# Work to complete
Using the entries below, copy exactly each line from the line with "S52P, also in" up to and including the line with "L98M laid onto", with every picture left out.

START Data extract

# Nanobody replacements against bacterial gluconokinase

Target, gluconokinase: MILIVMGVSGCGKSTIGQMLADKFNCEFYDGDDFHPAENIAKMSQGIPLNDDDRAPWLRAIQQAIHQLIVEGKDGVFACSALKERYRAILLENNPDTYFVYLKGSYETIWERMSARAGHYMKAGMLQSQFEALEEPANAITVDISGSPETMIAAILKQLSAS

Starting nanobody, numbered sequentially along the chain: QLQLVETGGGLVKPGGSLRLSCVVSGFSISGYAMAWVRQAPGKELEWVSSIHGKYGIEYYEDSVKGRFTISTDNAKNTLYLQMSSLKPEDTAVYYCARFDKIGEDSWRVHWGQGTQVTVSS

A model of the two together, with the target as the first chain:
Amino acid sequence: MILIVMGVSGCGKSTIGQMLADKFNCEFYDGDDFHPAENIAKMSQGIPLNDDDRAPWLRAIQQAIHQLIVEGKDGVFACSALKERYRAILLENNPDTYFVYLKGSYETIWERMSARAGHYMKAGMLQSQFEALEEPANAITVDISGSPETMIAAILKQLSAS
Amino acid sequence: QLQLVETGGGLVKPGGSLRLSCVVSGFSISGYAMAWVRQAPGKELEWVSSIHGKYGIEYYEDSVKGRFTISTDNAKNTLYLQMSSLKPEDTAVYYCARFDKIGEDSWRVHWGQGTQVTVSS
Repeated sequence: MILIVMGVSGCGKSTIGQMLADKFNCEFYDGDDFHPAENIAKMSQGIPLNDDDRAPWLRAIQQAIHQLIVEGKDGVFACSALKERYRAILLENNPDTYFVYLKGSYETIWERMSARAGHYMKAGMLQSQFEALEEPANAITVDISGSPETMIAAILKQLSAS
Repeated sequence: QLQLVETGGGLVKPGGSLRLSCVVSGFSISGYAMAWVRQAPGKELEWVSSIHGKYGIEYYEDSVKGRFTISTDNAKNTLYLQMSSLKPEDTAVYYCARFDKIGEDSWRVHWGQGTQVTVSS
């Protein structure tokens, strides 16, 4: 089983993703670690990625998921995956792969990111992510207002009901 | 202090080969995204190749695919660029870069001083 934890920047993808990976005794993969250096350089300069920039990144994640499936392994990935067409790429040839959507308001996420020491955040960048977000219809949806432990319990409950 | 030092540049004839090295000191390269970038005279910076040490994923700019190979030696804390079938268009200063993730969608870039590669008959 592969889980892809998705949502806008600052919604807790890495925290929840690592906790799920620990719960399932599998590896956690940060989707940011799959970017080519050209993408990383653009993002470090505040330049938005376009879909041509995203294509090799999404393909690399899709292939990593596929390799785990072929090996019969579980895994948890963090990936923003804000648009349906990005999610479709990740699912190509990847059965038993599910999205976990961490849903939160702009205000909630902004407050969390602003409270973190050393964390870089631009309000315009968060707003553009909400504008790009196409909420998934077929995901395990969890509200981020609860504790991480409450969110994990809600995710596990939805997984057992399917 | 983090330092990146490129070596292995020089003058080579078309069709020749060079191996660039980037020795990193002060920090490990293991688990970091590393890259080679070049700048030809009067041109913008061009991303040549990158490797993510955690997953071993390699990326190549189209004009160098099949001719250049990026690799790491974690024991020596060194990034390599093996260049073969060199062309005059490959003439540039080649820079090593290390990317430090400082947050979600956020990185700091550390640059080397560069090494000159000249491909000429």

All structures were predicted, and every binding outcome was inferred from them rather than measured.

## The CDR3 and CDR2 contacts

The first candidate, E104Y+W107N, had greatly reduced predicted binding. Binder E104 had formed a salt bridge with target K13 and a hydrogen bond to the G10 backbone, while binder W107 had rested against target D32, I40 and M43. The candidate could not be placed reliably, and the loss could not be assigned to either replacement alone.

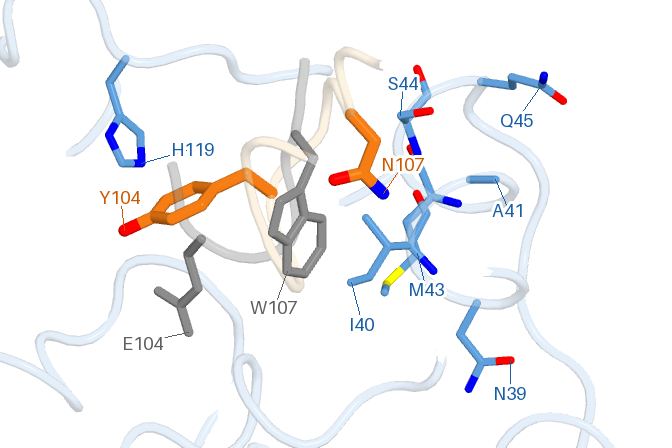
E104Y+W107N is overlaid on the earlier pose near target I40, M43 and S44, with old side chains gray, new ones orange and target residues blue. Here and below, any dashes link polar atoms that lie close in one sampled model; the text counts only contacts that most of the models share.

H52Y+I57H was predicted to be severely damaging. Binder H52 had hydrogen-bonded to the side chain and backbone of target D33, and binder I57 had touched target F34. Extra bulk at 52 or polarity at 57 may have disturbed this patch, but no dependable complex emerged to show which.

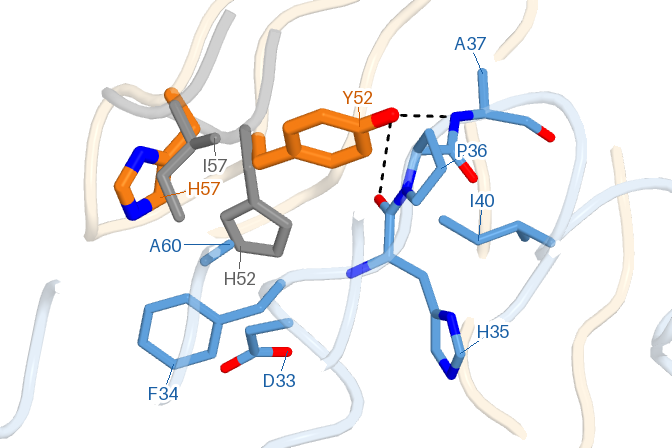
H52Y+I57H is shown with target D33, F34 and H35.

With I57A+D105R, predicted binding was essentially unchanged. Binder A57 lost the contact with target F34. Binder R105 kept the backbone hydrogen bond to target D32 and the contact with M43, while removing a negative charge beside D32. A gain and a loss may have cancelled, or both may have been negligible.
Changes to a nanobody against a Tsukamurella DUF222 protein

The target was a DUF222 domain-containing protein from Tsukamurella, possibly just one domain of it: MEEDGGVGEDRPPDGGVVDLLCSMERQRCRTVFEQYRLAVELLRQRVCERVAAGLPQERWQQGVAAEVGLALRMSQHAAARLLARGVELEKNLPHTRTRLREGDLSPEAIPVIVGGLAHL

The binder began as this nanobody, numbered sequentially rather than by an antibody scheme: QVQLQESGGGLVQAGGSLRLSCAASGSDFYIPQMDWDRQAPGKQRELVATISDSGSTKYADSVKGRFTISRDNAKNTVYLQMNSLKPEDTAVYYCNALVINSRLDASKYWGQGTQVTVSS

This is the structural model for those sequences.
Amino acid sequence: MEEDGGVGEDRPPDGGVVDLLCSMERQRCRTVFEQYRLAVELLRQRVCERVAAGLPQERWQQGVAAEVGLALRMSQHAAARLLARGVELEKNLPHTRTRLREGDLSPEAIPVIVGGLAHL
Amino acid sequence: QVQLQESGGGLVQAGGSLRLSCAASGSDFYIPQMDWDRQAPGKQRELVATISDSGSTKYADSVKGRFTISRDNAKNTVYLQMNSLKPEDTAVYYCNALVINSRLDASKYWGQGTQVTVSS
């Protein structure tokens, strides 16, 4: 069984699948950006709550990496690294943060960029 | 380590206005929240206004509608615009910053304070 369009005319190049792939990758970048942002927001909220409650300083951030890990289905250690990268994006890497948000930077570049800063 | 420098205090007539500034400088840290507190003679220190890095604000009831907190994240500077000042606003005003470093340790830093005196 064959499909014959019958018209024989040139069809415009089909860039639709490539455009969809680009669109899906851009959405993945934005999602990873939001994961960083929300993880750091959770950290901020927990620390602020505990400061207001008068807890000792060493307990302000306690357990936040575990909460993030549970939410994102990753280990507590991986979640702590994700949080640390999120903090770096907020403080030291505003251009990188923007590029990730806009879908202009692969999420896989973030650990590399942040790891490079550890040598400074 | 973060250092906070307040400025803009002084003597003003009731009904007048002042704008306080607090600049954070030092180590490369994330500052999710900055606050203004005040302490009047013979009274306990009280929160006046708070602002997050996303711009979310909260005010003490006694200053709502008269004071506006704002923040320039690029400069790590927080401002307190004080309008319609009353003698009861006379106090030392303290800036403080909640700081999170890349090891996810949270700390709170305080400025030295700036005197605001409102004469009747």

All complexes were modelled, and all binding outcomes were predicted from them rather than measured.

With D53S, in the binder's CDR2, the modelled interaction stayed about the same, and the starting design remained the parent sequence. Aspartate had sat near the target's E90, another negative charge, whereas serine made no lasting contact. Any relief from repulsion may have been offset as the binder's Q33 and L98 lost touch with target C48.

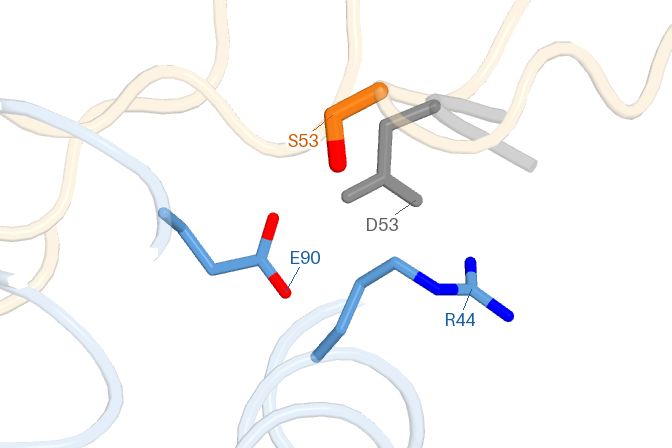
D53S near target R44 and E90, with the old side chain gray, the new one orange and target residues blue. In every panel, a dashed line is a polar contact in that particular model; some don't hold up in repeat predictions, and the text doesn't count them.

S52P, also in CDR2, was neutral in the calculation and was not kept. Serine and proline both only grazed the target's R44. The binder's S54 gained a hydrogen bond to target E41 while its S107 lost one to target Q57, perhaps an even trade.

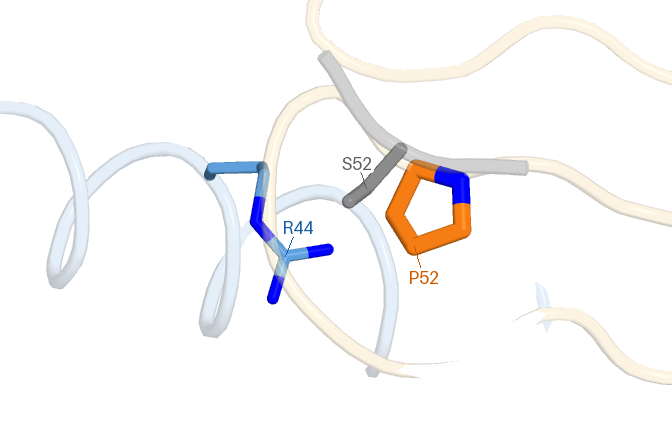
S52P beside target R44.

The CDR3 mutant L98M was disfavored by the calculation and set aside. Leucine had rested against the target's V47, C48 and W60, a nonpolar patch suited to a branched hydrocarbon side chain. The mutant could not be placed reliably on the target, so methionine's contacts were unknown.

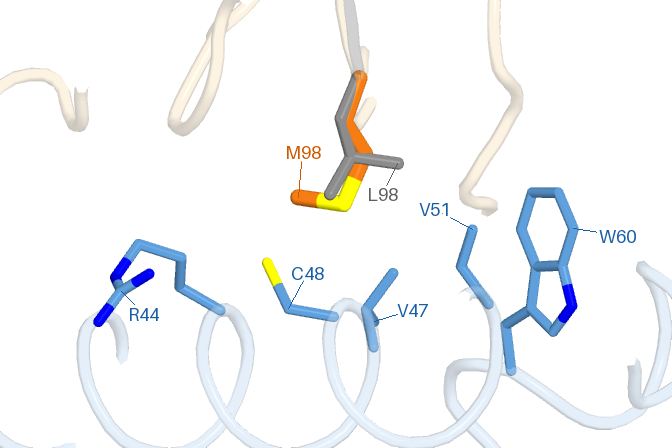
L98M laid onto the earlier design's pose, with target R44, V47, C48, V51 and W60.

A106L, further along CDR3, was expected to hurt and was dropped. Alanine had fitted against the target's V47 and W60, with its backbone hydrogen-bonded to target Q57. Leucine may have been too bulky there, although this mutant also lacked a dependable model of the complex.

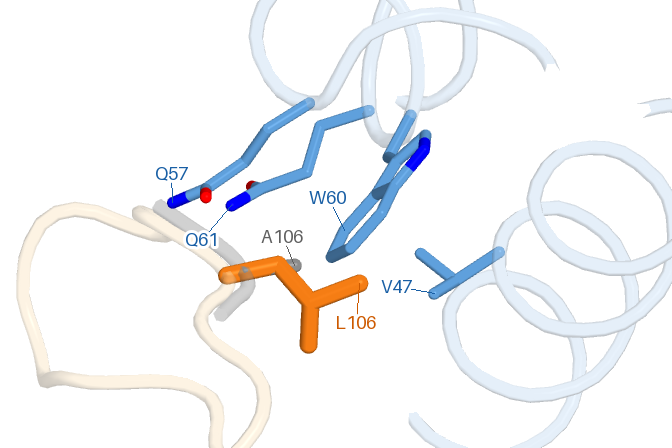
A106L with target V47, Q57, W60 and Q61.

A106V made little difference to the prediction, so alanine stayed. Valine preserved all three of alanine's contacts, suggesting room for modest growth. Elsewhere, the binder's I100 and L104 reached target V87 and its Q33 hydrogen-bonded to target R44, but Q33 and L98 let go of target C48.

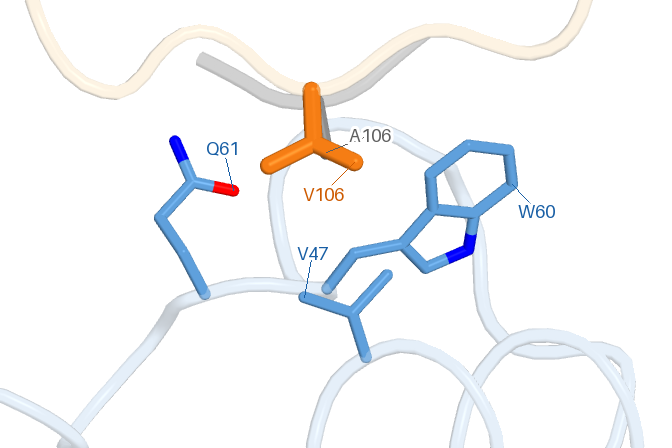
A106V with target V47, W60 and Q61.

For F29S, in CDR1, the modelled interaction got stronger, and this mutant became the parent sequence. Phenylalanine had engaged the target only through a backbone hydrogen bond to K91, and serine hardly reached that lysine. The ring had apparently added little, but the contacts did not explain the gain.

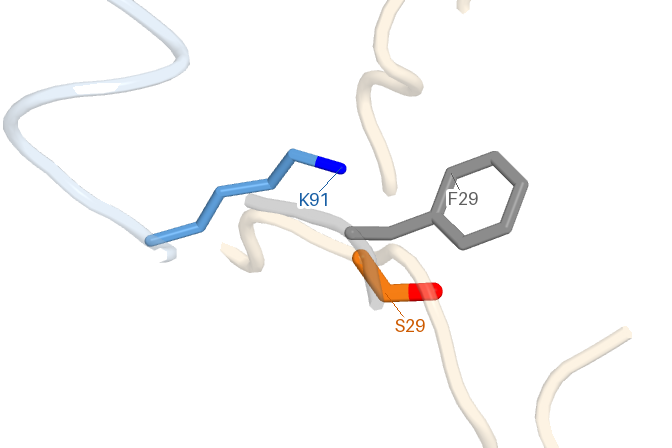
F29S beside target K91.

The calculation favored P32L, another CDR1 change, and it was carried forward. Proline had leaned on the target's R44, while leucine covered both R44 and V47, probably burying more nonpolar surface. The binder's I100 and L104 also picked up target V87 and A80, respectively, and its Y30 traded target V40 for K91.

END Data extract

# Task solution
S52P, also in CDR2, was neutral in the calculation and was not kept. Serine and proline both only grazed the target's R44. The binder's S54 gained a hydrogen bond to target E41 while its S107 lost one to target Q57, perhaps an even trade.

S52P beside target R44.

The CDR3 mutant L98M was disfavored by the calculation and set aside. Leucine had rested against the target's V47, C48 and W60, a nonpolar patch suited to a branched hydrocarbon side chain. The mutant could not be placed reliably on the target, so methionine's contacts were unknown.

L98M laid onto the earlier design's pose, with target R44, V47, C48, V51 and W60.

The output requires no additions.